#### [Instructions for the task]
Print exactly the lines from the one that contains "All structures and" through the final line of the entries below, both included, and nothing else; omit the pictures.

#### [Data under study]
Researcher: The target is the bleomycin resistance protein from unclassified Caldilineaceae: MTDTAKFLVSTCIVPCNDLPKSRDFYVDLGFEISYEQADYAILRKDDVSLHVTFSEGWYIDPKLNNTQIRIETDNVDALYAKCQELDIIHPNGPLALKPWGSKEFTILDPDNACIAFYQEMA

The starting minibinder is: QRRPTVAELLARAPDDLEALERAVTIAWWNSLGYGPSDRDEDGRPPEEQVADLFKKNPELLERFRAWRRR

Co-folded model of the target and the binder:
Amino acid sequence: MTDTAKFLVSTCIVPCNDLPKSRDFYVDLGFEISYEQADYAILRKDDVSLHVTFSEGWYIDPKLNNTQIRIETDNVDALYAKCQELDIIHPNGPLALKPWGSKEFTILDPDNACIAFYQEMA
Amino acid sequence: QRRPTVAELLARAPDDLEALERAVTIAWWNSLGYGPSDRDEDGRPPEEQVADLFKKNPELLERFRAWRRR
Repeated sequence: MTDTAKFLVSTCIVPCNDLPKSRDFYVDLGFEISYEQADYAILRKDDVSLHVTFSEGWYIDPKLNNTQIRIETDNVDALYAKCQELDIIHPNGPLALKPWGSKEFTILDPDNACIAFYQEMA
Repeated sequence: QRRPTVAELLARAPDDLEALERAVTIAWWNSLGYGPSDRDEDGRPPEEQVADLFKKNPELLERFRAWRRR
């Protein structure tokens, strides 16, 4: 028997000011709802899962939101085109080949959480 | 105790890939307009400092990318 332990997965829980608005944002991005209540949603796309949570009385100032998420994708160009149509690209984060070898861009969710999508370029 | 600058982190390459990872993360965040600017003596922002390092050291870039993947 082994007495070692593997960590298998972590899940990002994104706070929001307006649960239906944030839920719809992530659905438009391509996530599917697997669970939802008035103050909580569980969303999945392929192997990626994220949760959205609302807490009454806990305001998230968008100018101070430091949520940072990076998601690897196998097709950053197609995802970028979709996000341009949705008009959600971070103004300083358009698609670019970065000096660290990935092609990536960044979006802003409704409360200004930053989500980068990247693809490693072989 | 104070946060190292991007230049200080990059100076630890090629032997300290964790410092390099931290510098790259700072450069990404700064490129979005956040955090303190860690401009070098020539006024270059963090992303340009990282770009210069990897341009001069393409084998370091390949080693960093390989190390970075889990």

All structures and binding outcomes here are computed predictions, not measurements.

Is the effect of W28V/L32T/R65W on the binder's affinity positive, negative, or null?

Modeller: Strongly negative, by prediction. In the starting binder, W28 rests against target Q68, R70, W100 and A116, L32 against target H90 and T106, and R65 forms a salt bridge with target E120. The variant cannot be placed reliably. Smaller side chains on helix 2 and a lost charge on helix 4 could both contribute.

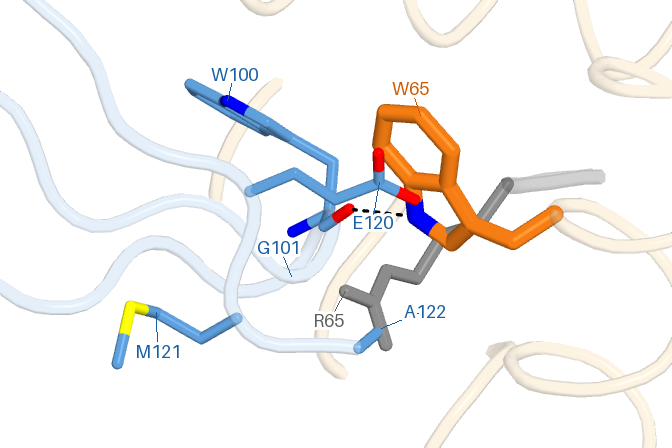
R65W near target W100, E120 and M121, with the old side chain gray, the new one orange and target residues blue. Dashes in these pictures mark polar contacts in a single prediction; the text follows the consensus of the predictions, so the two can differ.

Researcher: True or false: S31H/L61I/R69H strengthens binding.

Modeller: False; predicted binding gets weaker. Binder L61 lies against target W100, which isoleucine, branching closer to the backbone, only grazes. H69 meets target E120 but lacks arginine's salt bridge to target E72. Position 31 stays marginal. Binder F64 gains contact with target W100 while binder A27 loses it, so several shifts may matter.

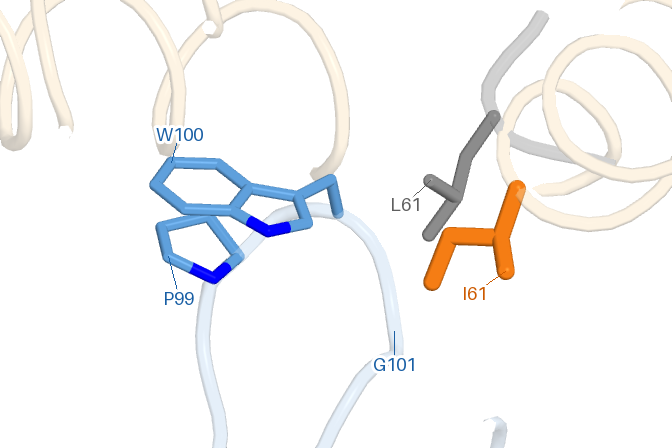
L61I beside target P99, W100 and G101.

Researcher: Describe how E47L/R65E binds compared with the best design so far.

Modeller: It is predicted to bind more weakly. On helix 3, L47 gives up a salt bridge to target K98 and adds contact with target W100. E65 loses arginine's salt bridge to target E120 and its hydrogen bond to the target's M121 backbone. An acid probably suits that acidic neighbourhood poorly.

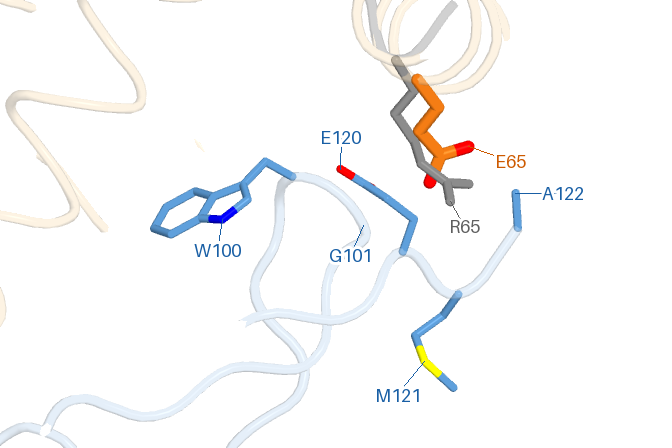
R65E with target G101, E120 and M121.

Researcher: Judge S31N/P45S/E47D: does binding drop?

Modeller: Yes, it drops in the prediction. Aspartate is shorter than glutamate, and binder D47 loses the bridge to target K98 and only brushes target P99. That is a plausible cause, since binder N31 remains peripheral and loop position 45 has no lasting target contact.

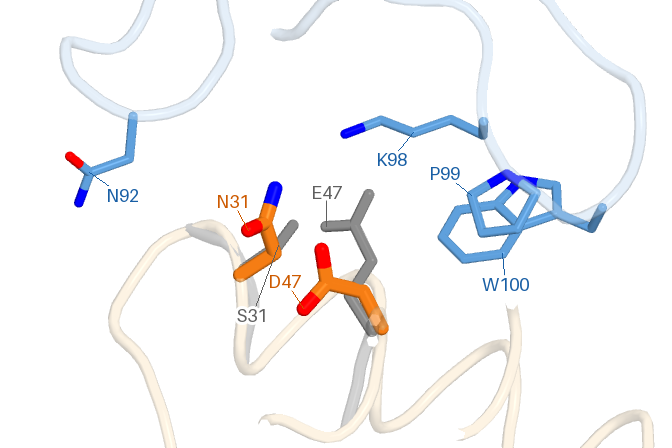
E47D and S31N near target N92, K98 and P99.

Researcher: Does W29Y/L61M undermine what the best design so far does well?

#### [Solution]
All structures and binding outcomes here are computed predictions, not measurements.

Is the effect of W28V/L32T/R65W on the binder's affinity positive, negative, or null?

Modeller: Strongly negative, by prediction. In the starting binder, W28 rests against target Q68, R70, W100 and A116, L32 against target H90 and T106, and R65 forms a salt bridge with target E120. The variant cannot be placed reliably. Smaller side chains on helix 2 and a lost charge on helix 4 could both contribute.

R65W near target W100, E120 and M121, with the old side chain gray, the new one orange and target residues blue. Dashes in these pictures mark polar contacts in a single prediction; the text follows the consensus of the predictions, so the two can differ.

Researcher: True or false: S31H/L61I/R69H strengthens binding.

Modeller: False; predicted binding gets weaker. Binder L61 lies against target W100, which isoleucine, branching closer to the backbone, only grazes. H69 meets target E120 but lacks arginine's salt bridge to target E72. Position 31 stays marginal. Binder F64 gains contact with target W100 while binder A27 loses it, so several shifts may matter.

L61I beside target P99, W100 and G101.

Researcher: Describe how E47L/R65E binds compared with the best design so far.

Modeller: It is predicted to bind more weakly. On helix 3, L47 gives up a salt bridge to target K98 and adds contact with target W100. E65 loses arginine's salt bridge to target E120 and its hydrogen bond to the target's M121 backbone. An acid probably suits that acidic neighbourhood poorly.

R65E with target G101, E120 and M121.

Researcher: Judge S31N/P45S/E47D: does binding drop?

Modeller: Yes, it drops in the prediction. Aspartate is shorter than glutamate, and binder D47 loses the bridge to target K98 and only brushes target P99. That is a plausible cause, since binder N31 remains peripheral and loop position 45 has no lasting target contact.

E47D and S31N near target N92, K98 and P99.

Researcher: Does W29Y/L61M undermine what the best design so far does well?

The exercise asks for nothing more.